Сэр Томас встал и, что делал в редчайших, исключительных случаях, помянул черта. Луи поглядел на отца какими-то особенными, новыми глазами, и это не укрылось от сэра Томаса. Он даже вздрогнул от испуга и спросил:
– Что ты так смотришь?
Луи продолжал неотрывно глядеть на отца, почти не моргая. Наконец он заговорил:
– Я сейчас пожалел тебя, папа. Пожалел от всего сердца. Дело в том, что ты привык видеть и понимать судьбу человека как прямую линию: некто родится, до какого-то возраста воспитывается в семье, потом поступает в школу, оттуда в университет, затем этот человек становится адвокатом, учителем, судьей, инженером, врачом… Из этого привычного порядка ты не хочешь исключить художника, который не создается учебным заведением, но необычным чудом является в мир. Кто дал нам Вальтера Скотта? Какое учебное заведение имеет право сказать, что оно выпустило из своих стен Байрона с его душой и сердцем гения? Кому из преподавателей ты пожмешь руку с благодарностью за то, что подарил миру Диккенса? Не мешай мне, папа, не печалься о моей судьбе, – я ее знаю. Вся беда в том, что я нездоров и век мой, наверное, недолог. Но я тороплюсь, я пробегаю мимо полустанков и маленьких станций. Еще год, два, три – и я возвращу тебе все мои долги. А потом…
– За что же ты жалеешь меня? – с обидой и печалью в голосе спросил сэр Томас.
– Я жалею тебя за то, что ты расстраиваешься и мучаешь себя напрасно.
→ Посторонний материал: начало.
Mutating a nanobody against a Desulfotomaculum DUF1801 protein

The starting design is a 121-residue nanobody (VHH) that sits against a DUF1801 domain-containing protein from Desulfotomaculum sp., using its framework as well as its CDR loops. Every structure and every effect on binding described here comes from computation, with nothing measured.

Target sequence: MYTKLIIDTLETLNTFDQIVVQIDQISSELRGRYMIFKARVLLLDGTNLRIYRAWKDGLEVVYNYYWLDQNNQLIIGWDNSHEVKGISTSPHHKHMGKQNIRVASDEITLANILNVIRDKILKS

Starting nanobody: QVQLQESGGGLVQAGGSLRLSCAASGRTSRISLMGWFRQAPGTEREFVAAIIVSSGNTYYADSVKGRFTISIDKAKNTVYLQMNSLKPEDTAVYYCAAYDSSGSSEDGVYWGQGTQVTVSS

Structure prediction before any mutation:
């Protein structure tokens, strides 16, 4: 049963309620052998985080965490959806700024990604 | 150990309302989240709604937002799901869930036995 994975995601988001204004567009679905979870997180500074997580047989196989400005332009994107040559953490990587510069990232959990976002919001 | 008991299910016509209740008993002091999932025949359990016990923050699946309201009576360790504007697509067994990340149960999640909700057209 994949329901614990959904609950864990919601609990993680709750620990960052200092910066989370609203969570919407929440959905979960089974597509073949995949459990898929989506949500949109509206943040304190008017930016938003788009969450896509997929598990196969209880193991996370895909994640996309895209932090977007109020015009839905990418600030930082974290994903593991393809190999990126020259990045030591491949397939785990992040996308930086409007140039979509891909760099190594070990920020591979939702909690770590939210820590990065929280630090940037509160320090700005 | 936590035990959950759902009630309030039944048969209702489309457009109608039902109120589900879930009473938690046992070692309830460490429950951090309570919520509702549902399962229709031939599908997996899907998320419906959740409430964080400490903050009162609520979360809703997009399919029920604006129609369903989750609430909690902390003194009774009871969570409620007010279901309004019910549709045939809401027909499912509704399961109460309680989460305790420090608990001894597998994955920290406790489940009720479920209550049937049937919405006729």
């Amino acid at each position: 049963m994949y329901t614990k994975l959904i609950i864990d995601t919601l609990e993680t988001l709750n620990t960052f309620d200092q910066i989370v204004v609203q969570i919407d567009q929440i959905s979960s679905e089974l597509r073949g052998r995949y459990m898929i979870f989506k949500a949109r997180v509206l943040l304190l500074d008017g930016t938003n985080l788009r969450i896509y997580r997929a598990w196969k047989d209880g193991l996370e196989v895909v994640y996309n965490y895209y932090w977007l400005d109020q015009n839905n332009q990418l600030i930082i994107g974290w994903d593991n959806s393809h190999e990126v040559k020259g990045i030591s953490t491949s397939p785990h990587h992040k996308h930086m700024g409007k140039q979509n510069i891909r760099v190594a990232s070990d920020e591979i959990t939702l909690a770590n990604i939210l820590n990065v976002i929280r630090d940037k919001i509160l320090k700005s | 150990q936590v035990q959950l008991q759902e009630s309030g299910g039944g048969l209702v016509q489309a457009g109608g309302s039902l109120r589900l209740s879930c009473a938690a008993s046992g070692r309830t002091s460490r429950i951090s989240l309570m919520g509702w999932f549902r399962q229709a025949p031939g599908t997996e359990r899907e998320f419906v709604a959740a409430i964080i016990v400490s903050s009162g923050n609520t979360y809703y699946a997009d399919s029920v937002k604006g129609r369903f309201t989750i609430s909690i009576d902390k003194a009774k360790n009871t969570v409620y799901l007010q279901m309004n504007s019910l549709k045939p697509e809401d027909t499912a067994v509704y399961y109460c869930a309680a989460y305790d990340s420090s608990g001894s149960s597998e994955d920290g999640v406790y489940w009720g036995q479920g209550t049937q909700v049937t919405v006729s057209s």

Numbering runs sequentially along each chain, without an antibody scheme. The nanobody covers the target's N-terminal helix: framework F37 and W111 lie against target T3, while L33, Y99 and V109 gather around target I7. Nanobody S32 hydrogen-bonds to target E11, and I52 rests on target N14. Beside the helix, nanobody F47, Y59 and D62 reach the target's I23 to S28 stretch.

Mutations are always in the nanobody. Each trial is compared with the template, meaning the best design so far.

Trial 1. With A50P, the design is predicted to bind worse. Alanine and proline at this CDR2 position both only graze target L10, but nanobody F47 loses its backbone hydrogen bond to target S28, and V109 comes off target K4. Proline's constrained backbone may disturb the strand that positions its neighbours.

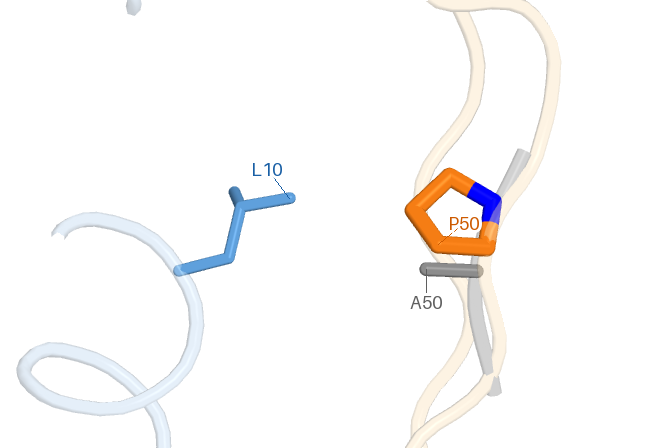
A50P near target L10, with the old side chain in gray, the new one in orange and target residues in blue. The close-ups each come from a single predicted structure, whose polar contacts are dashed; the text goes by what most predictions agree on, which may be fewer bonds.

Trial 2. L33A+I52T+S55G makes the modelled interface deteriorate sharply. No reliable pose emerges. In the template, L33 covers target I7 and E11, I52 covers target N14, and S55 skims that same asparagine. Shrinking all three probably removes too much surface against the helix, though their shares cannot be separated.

Ты создал смешных богов – Карьеру и Должность – и всерьез воображаешь, что они-то и есть единственные на земле. Нет, папа, есть Искусство, и тут не ты выбираешь его, а оно тебя.
– И ты считаешь себя избранником? – с пристрастием прокурора спросил сэр Томас.
Луи покачал головой:
– Не то слово, папа. Не избранником, а человеком, способным создавать произведения искусства. Я уже вижу, как на рейд, где стоят великолепные корабли под флагами всех родов искусства, на всех парусах летит моя бригантина! И ее готовятся встретить пушечным салютом. Папа, – громко и весело закончил Луи, – дорогой мой папа! Есть легкие и трудные роды! Мне нелегко, но я на пути к моему берегу!
Сэр Томас, ни слова не сказав, повернулся и вышел. Он сел за стол в своем кабинете, скрестил пальцы и надолго ушел в себя. Он думал о сыне, которого очень любил, любит и, наверное, будет всегда любить, о судьбе его, мысленно желал ему всех благ и счастья и в то же время боялся за него.